Content starts

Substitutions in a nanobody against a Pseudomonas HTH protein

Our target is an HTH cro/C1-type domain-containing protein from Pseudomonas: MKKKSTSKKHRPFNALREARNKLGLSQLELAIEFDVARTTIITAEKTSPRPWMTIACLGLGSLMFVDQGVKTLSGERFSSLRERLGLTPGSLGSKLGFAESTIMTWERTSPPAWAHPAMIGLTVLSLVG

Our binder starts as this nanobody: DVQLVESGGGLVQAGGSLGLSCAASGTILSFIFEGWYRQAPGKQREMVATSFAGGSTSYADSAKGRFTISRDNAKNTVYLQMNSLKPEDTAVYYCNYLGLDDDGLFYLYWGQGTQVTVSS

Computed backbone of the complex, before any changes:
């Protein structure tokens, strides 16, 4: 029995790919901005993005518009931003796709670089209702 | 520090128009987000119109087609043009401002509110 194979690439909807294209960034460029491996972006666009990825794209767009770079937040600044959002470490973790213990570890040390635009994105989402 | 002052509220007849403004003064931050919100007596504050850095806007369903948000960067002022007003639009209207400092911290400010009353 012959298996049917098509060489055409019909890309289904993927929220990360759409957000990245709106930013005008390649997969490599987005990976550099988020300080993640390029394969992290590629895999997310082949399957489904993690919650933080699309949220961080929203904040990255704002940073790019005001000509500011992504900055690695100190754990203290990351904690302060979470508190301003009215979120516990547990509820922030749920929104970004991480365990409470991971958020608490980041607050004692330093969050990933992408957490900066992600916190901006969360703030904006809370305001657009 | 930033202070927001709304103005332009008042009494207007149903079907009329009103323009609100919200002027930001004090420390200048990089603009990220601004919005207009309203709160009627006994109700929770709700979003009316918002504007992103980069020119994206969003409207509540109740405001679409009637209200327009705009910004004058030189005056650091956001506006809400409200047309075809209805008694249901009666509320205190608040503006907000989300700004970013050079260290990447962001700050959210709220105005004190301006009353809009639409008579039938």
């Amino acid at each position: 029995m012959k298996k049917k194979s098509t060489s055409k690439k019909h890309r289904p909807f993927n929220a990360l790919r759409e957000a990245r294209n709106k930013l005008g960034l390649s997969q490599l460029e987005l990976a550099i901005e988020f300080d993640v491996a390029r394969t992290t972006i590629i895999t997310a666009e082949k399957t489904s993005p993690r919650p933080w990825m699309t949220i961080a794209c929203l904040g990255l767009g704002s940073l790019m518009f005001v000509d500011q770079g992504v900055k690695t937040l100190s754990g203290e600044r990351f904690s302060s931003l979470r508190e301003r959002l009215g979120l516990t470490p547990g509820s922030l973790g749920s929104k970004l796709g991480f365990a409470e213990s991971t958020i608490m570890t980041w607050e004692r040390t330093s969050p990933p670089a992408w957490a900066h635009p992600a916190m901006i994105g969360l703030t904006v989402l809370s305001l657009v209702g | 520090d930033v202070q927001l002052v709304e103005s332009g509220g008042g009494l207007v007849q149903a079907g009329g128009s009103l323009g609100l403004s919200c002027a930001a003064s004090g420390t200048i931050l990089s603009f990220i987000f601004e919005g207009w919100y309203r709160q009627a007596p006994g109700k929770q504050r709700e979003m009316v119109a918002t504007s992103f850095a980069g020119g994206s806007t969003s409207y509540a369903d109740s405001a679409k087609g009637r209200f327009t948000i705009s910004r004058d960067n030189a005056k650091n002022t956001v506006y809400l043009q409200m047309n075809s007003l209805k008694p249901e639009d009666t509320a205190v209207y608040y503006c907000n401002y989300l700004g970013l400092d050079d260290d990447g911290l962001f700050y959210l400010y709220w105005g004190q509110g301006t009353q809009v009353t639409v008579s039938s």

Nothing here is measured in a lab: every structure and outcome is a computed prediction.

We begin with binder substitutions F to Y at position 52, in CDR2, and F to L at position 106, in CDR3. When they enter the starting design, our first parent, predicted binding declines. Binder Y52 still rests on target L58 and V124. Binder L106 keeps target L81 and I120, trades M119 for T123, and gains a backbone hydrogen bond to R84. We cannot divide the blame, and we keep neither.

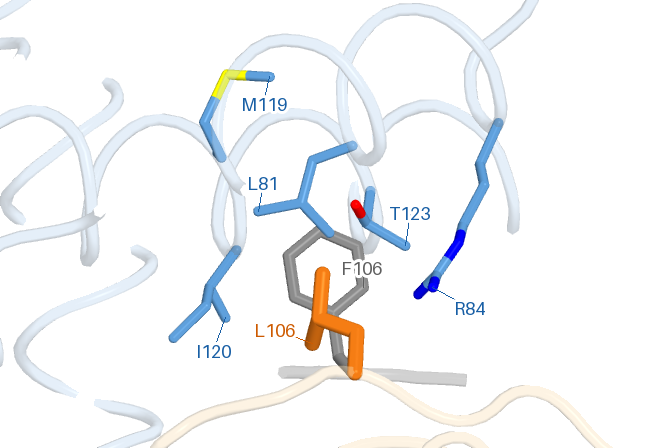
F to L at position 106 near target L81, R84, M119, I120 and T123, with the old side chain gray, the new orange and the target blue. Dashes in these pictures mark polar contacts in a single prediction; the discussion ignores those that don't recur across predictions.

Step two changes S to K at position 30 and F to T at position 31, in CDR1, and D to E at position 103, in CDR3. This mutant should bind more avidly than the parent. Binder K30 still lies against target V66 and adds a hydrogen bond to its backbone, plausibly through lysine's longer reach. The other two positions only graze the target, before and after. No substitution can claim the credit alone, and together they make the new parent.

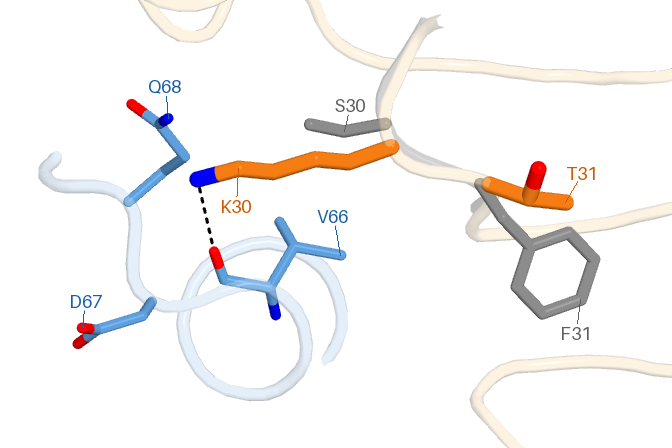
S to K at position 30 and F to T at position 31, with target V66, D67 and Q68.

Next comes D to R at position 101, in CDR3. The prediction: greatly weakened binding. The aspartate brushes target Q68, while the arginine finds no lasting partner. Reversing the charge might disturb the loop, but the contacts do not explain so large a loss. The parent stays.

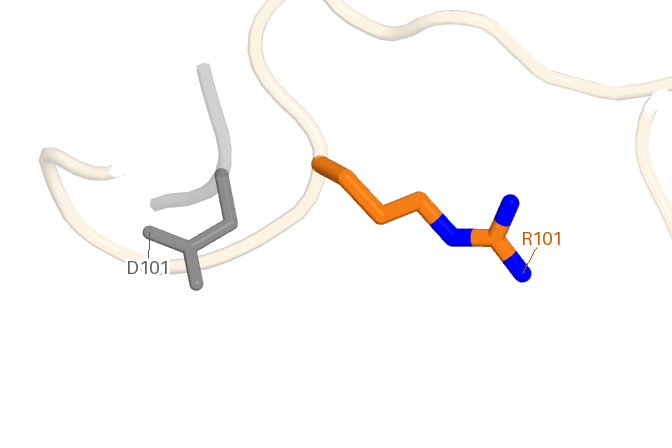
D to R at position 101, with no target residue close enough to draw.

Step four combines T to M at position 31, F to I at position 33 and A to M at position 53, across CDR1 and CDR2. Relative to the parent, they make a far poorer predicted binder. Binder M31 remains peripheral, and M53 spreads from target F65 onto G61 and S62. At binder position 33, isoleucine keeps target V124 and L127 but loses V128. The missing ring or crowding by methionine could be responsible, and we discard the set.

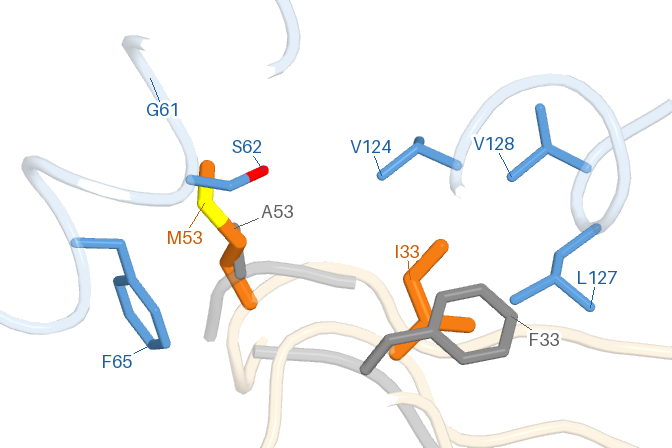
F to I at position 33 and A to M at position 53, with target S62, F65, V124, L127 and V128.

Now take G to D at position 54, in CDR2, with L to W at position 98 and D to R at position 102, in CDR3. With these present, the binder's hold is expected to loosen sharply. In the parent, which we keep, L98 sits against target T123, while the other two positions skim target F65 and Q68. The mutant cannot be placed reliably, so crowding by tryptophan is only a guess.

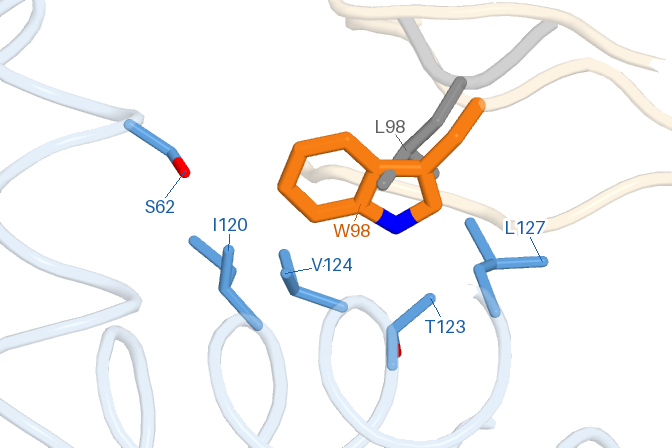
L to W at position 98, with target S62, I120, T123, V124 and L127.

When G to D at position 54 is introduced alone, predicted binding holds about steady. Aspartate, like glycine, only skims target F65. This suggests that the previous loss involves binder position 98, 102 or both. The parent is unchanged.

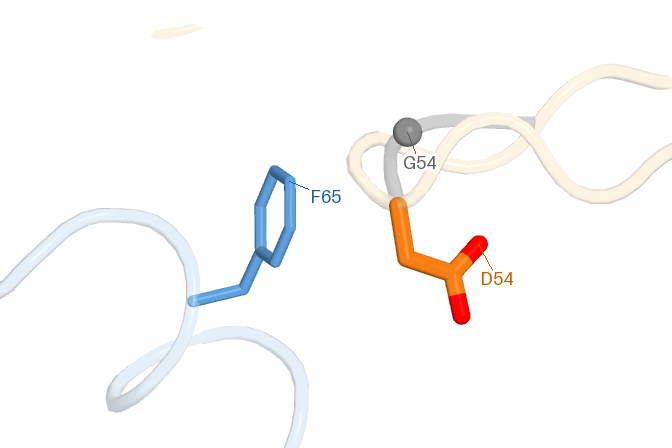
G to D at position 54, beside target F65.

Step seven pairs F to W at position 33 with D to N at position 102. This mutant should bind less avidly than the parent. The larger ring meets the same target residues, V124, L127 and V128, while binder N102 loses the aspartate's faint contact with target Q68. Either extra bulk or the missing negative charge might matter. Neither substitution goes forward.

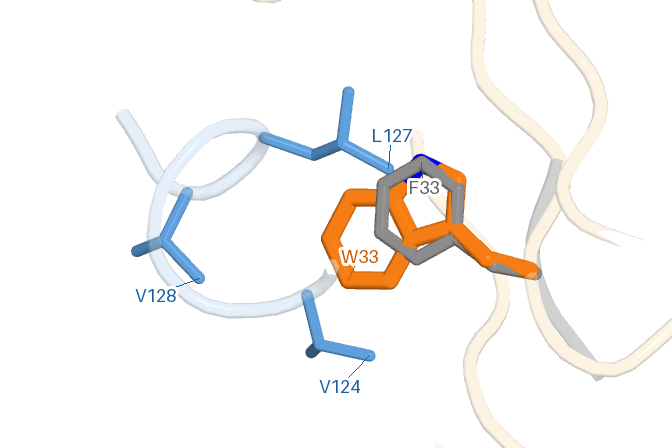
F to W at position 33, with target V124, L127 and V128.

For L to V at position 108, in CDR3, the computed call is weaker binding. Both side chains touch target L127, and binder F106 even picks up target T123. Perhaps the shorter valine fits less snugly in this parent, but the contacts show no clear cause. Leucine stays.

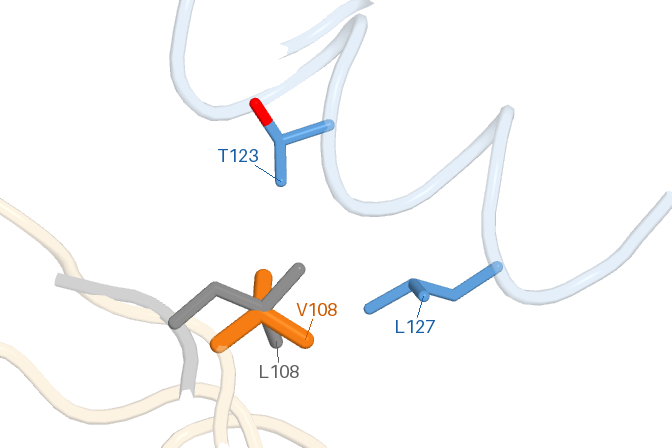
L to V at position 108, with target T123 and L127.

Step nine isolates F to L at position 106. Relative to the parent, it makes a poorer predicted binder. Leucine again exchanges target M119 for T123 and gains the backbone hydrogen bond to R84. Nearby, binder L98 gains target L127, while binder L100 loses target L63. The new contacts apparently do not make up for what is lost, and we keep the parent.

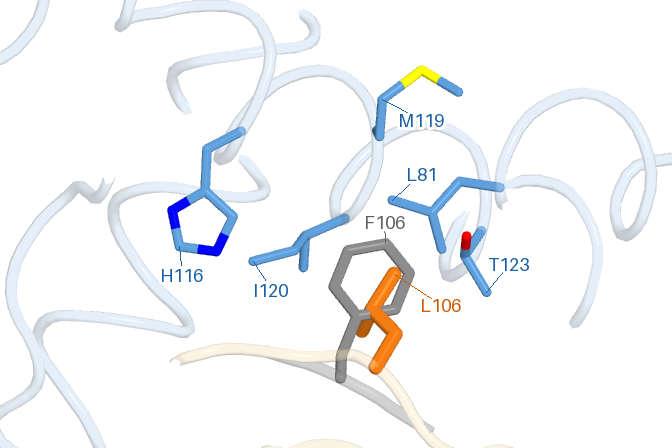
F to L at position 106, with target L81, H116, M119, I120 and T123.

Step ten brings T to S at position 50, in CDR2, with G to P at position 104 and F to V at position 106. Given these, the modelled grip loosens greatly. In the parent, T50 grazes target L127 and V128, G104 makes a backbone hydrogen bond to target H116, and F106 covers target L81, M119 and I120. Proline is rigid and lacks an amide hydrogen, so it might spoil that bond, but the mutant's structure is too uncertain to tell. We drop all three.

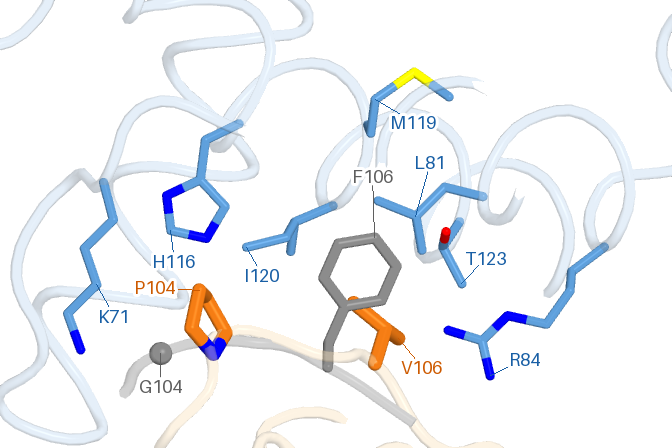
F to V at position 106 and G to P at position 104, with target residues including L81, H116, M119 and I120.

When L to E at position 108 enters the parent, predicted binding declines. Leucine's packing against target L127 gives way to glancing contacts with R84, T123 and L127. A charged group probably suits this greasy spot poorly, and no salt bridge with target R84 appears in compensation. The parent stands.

Content ends

> [EXERCISE DESCRIPTION]:
Word for word, retype the lines in the entries above that run from the one with "D67 and Q68." through the one with "D to R at position 101, with". Both ends count; pictures do not.

> [REPLY]:
S to K at position 30 and F to T at position 31, with target V66, D67 and Q68.

Next comes D to R at position 101, in CDR3. The prediction: greatly weakened binding. The aspartate brushes target Q68, while the arginine finds no lasting partner. Reversing the charge might disturb the loop, but the contacts do not explain so large a loss. The parent stays.

D to R at position 101, with no target residue close enough to draw.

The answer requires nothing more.